→ Task objective
Please copy each line of the records below that holds the word "overlaid".

*** Supplied material Section Begins ***

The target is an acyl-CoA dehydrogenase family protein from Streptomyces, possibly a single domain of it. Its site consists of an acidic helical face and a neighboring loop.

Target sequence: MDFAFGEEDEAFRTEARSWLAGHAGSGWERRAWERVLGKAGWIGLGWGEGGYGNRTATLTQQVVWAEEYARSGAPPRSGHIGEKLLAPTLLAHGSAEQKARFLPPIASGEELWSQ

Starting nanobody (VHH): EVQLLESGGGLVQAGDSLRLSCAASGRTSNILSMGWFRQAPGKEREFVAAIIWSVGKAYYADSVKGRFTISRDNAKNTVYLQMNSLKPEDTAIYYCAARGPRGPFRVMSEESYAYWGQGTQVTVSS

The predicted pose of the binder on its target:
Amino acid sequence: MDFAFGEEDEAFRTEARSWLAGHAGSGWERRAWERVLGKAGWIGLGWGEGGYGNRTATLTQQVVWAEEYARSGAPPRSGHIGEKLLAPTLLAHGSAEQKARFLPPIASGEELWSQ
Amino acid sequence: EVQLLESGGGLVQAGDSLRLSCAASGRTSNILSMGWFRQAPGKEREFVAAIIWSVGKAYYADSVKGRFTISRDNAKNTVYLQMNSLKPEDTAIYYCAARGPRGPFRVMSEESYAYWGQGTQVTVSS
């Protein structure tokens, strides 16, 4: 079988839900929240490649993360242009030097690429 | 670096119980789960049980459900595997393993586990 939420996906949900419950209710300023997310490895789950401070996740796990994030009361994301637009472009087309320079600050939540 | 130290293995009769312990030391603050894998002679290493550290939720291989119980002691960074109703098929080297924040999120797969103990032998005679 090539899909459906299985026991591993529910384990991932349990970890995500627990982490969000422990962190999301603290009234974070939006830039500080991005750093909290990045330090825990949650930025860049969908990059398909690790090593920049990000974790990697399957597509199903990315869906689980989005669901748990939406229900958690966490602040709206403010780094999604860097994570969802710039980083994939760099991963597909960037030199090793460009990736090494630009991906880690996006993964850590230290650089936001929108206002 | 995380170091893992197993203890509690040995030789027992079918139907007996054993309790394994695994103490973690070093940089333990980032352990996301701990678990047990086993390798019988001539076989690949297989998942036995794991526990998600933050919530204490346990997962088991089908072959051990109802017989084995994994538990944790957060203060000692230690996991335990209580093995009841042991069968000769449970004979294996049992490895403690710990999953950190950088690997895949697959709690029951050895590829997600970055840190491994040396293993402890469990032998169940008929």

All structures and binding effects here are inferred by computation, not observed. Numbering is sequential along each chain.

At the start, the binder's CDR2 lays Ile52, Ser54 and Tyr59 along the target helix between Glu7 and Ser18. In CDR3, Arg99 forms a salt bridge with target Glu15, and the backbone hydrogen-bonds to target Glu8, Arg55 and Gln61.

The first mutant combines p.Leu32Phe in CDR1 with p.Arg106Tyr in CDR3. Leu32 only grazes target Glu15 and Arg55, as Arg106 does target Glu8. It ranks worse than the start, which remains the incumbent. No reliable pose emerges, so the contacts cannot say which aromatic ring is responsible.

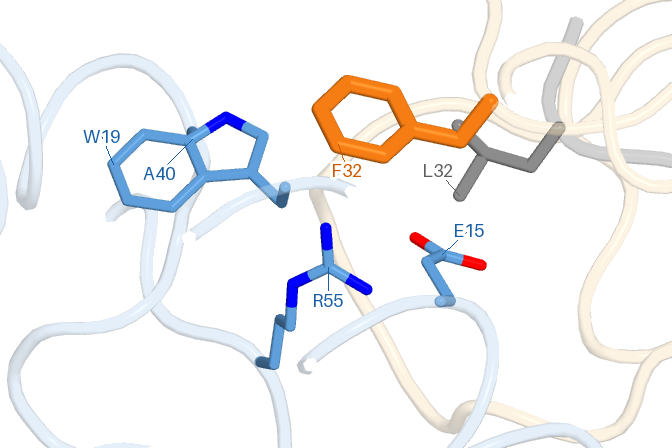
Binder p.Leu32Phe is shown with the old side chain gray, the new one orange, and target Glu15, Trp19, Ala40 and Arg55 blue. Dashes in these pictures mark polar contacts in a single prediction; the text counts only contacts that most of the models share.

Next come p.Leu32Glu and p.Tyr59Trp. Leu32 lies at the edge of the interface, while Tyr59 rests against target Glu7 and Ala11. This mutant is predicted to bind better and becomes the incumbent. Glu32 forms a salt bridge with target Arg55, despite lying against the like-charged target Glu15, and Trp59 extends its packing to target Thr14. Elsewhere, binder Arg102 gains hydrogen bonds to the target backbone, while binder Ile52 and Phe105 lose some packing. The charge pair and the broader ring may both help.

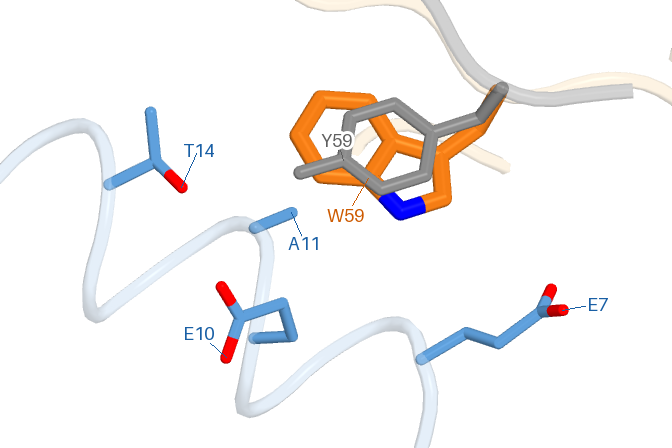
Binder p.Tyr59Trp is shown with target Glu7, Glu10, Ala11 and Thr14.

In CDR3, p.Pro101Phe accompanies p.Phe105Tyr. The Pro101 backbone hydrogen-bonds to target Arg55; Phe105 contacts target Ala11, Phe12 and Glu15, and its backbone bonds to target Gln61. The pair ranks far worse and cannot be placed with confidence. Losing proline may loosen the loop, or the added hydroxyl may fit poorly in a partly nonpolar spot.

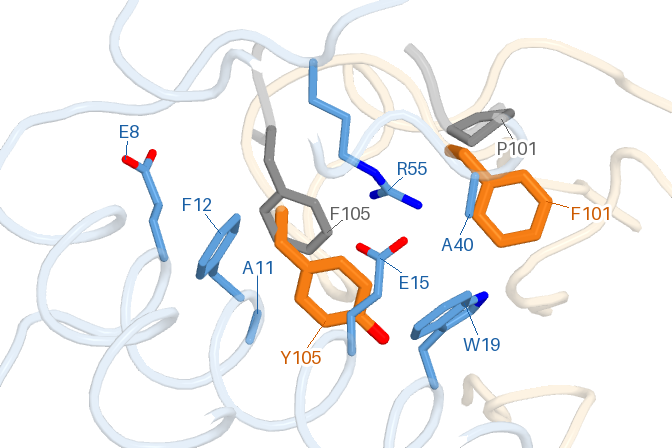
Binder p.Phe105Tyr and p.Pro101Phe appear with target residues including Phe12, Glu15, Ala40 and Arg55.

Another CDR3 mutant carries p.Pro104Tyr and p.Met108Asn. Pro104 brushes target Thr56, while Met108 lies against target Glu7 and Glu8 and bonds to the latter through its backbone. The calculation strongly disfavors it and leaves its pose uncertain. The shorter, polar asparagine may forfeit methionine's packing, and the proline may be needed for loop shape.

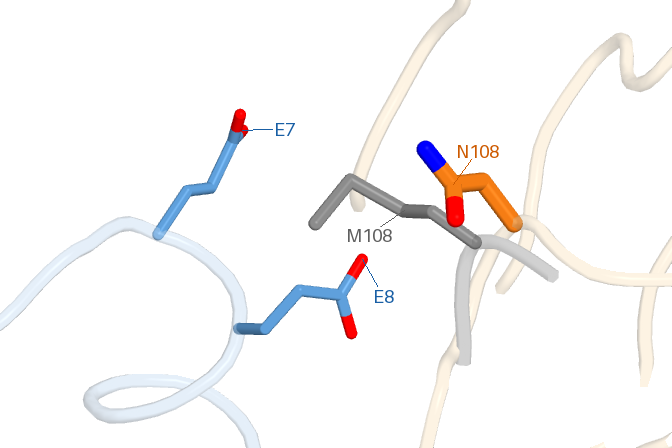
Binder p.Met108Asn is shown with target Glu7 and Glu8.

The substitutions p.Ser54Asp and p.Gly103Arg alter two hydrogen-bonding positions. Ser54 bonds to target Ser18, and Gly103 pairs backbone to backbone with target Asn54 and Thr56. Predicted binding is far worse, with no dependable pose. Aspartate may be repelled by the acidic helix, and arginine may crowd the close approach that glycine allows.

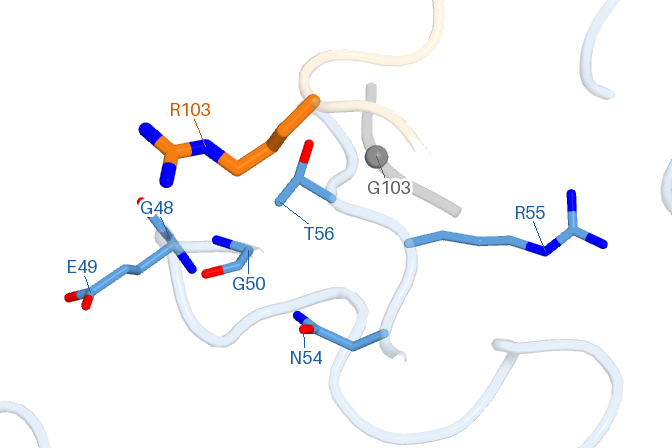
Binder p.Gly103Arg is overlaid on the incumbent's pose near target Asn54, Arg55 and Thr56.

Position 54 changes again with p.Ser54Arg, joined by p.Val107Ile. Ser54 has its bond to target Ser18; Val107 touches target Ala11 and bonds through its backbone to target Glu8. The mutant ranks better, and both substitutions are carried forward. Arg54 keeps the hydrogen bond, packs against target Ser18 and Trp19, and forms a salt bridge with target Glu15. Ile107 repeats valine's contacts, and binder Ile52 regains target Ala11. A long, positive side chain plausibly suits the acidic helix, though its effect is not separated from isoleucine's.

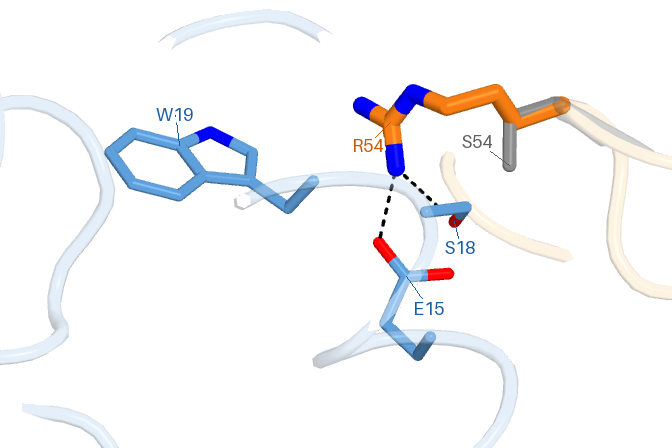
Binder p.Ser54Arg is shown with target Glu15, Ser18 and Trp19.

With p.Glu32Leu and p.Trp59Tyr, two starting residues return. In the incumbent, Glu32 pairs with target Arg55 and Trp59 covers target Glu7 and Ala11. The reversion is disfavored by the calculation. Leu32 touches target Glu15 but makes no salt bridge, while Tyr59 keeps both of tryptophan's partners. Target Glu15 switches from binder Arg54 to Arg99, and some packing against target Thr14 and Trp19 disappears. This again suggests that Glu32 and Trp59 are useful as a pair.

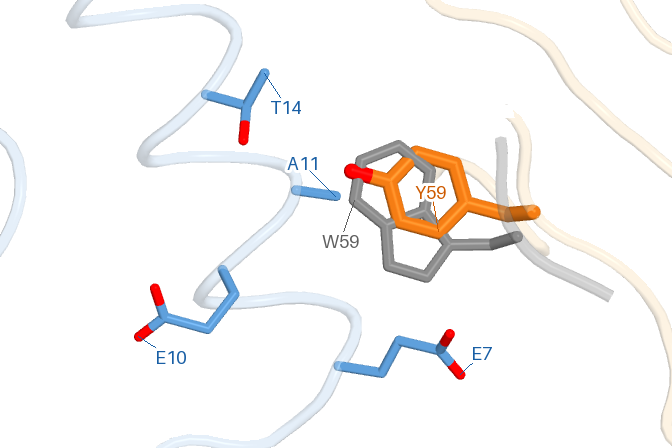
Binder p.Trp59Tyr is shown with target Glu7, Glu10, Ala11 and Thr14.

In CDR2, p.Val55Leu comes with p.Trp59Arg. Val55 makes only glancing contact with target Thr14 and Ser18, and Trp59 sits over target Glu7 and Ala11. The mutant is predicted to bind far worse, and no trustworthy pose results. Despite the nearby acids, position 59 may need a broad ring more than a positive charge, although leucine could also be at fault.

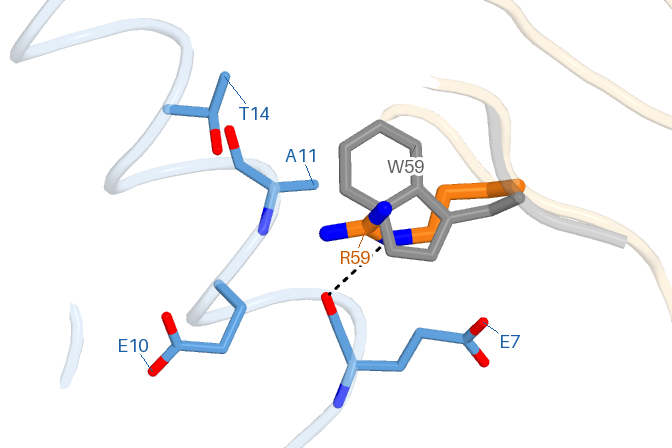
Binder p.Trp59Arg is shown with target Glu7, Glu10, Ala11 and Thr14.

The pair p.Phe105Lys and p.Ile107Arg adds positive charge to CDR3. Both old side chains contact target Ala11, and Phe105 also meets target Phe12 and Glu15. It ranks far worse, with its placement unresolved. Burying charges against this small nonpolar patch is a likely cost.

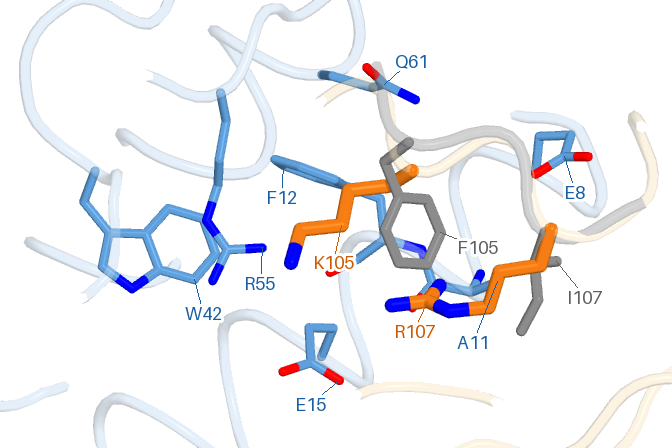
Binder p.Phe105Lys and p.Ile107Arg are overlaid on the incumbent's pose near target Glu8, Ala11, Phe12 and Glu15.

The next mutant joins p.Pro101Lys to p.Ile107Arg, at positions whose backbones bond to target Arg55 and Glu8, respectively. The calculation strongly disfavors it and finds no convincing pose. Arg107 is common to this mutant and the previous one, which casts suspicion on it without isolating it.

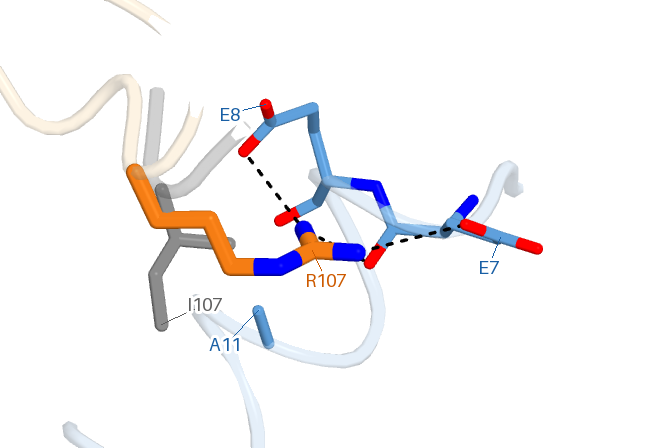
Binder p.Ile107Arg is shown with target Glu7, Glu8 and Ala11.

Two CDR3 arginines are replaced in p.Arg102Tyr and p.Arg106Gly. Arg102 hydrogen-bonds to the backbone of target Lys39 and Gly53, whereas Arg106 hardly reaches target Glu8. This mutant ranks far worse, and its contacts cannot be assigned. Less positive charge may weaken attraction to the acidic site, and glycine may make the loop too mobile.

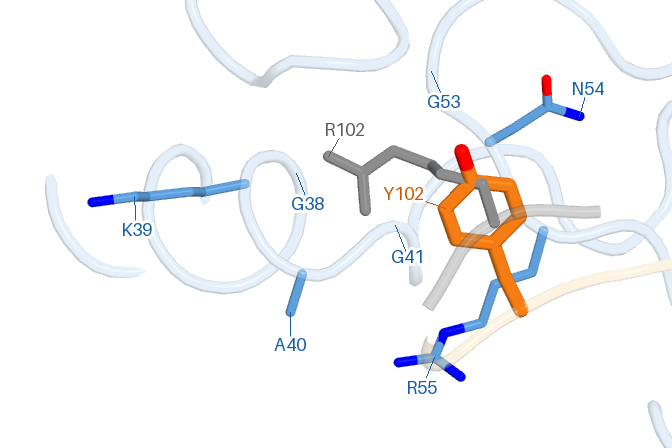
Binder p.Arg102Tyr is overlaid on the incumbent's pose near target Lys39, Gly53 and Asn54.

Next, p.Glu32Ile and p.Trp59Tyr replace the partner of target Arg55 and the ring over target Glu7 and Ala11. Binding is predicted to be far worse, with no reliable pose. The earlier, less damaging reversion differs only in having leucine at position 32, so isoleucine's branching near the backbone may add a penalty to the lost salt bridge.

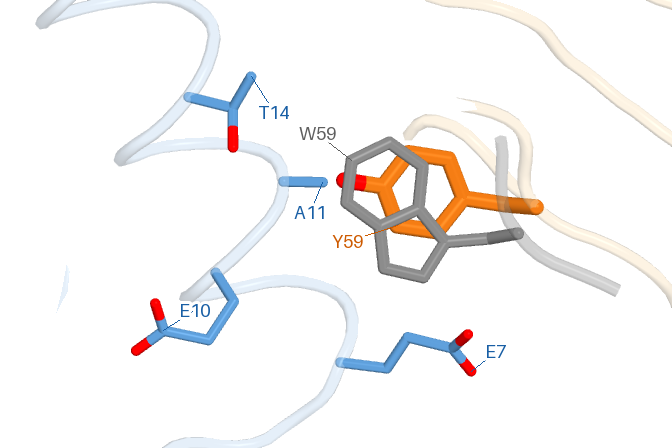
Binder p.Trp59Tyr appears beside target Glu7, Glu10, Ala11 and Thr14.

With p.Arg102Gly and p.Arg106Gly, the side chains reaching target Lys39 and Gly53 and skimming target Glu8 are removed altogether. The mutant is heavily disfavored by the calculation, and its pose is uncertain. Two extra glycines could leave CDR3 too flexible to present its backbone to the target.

*** Supplied material Section Ends ***

→ Answer box
Binder p.Gly103Arg is overlaid on the incumbent's pose near target Asn54, Arg55 and Thr56.
Binder p.Phe105Lys and p.Ile107Arg are overlaid on the incumbent's pose near target Glu8, Ala11, Phe12 and Glu15.
Binder p.Arg102Tyr is overlaid on the incumbent's pose near target Lys39, Gly53 and Asn54.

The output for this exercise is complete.